The concentration question

Accel’s fund also highlights a structural shift in venture capital. The industry is bifurcating into a small number of mega-firms that can write cheques of $100 million or more and a long tail of smaller funds that compete for earlier-stage deals. The middle ground, the traditional Series B and C investors, is being squeezed by mega-funds moving downstream and by AI companies that skip traditional funding stages entirely, going from seed round to billion-dollar valuations in 18 months.

For a firm like Accel, which operates across offices in Palo Alto, San Francisco, London, and India, the $5 billion raise is a bet that it can maintain its position in the top tier as fund sizes inflate and competition for the best deals intensifies. Its portfolio of 1,199 companies, 107 unicorns, and 46 IPOs provides a track record. But in a market where Anthropic alone could generate returns that justify an entire fund, the temptation to concentrate bets on a handful of AI winners is strong, and the consequences of getting those bets wrong are correspondingly severe.

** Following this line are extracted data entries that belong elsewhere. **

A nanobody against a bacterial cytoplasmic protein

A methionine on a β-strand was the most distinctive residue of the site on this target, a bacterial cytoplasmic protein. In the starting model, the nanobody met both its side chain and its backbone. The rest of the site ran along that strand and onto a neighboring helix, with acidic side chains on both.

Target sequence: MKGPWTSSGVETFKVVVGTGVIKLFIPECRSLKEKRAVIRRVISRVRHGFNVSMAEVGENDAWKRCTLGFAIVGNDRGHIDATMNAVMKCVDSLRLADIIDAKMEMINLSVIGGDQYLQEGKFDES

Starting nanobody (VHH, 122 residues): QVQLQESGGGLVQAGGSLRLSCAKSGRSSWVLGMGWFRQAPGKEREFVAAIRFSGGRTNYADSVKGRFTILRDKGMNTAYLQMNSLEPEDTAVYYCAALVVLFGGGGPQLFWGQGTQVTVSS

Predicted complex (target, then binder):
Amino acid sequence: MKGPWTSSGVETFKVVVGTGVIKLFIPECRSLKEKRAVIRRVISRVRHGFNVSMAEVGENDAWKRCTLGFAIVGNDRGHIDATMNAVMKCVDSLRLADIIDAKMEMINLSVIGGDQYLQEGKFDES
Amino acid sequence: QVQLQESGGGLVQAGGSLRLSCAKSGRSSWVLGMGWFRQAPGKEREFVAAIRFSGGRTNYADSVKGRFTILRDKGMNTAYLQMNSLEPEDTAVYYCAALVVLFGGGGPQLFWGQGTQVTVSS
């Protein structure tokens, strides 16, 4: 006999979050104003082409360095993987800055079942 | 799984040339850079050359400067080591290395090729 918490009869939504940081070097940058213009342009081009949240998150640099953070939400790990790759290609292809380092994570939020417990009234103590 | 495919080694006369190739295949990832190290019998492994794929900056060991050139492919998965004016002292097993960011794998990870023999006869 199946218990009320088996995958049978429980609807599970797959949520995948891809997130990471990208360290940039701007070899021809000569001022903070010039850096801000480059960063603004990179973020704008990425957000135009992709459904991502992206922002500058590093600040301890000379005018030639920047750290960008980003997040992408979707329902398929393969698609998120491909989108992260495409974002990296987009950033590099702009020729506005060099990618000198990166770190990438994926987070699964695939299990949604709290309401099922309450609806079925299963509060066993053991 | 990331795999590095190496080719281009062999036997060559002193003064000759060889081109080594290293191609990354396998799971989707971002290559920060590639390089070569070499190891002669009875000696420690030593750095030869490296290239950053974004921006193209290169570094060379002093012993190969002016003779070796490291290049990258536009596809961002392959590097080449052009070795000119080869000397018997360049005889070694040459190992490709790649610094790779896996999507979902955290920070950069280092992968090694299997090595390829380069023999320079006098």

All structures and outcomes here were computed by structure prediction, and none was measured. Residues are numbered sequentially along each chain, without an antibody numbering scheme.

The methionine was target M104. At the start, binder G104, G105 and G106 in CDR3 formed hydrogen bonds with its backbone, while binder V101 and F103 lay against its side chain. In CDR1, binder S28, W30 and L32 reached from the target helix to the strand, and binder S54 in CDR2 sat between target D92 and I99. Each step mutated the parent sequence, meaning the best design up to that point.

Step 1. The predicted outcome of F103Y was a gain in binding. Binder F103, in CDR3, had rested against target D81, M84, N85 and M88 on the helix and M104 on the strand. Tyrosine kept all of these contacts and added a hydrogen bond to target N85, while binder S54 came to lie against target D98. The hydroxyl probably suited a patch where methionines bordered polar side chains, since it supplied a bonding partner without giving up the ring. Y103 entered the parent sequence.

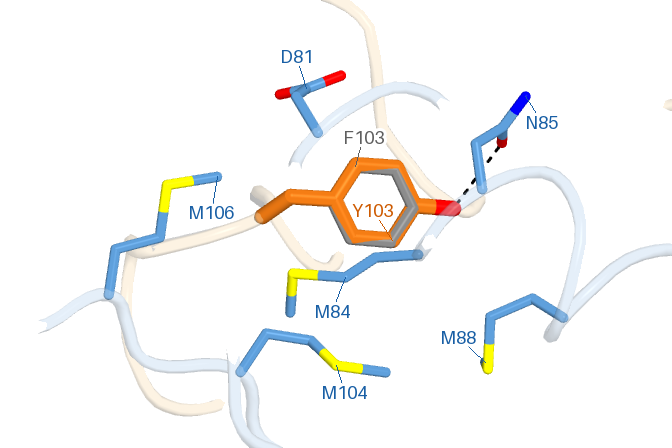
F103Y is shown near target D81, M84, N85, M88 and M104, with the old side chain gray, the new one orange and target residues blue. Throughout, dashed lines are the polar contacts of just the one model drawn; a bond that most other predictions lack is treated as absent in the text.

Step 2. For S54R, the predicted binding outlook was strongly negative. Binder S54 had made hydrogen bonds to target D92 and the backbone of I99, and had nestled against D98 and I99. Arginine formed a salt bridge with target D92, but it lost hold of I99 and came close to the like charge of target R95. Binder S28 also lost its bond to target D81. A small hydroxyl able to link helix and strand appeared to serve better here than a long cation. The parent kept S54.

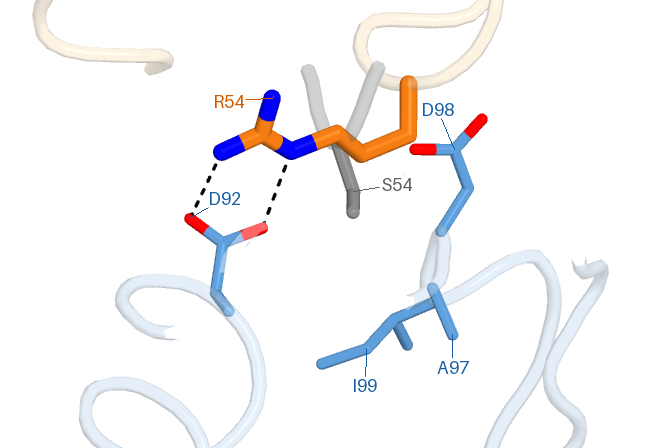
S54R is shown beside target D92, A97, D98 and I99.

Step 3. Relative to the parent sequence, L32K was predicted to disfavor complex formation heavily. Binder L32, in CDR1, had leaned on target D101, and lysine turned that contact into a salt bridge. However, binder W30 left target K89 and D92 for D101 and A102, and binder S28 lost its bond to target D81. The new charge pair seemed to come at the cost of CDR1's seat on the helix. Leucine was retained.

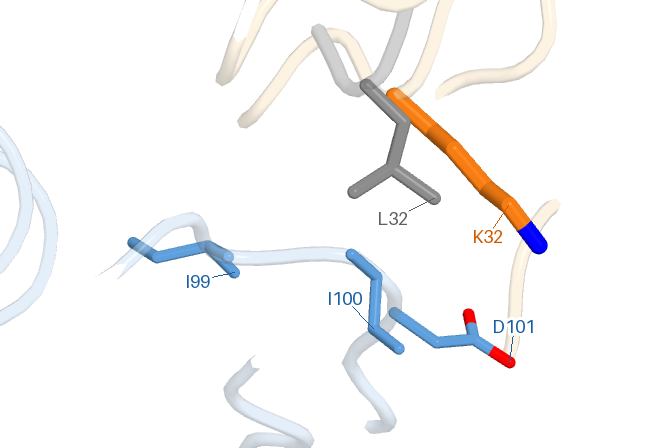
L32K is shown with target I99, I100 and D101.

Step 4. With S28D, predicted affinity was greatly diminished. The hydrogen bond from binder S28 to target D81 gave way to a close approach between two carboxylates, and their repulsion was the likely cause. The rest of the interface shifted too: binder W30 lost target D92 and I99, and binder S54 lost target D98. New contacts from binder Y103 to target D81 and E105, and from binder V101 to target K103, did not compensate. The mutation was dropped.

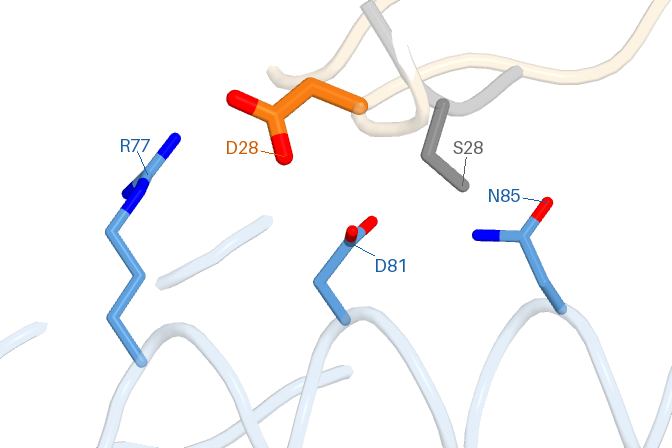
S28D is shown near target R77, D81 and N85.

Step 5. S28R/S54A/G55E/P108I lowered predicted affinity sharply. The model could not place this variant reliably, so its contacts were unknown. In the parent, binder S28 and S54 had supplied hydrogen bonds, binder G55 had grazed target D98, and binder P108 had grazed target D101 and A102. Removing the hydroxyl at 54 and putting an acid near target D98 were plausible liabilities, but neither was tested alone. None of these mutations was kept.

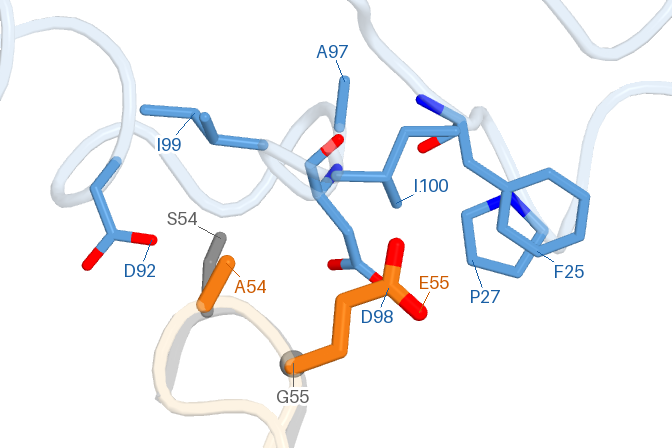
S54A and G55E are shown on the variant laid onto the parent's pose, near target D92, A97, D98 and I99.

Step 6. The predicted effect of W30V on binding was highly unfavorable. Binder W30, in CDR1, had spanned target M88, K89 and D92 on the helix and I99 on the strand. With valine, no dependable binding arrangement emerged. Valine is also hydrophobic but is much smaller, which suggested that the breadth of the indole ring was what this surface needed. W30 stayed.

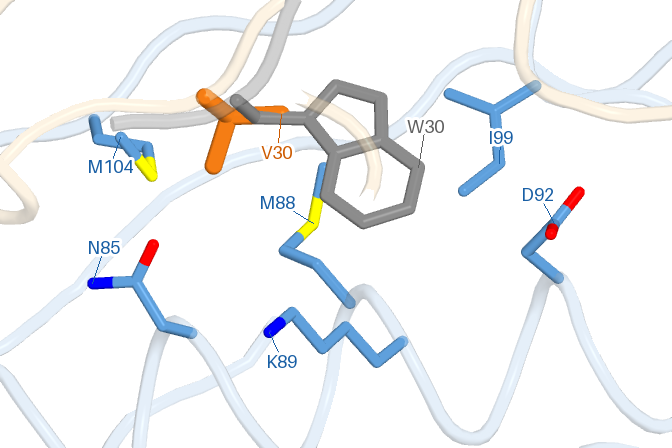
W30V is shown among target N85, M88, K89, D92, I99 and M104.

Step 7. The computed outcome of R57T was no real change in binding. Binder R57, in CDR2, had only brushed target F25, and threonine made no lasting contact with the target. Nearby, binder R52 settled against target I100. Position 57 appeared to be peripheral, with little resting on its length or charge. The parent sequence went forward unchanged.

The broader picture is that AI venture capital has entered a phase where the funds themselves are becoming as large as the companies they once backed. Accel’s $5 billion raise would have made it one of the most valuable startups in Europe just a few years ago. Now it is table stakes for a firm that wants to participate meaningfully in the rounds that matter. Whether this represents rational capital allocation or the peak of a cycle that will eventually correct is the question that every LP writing a cheque today is, implicitly or explicitly, answering in the affirmative.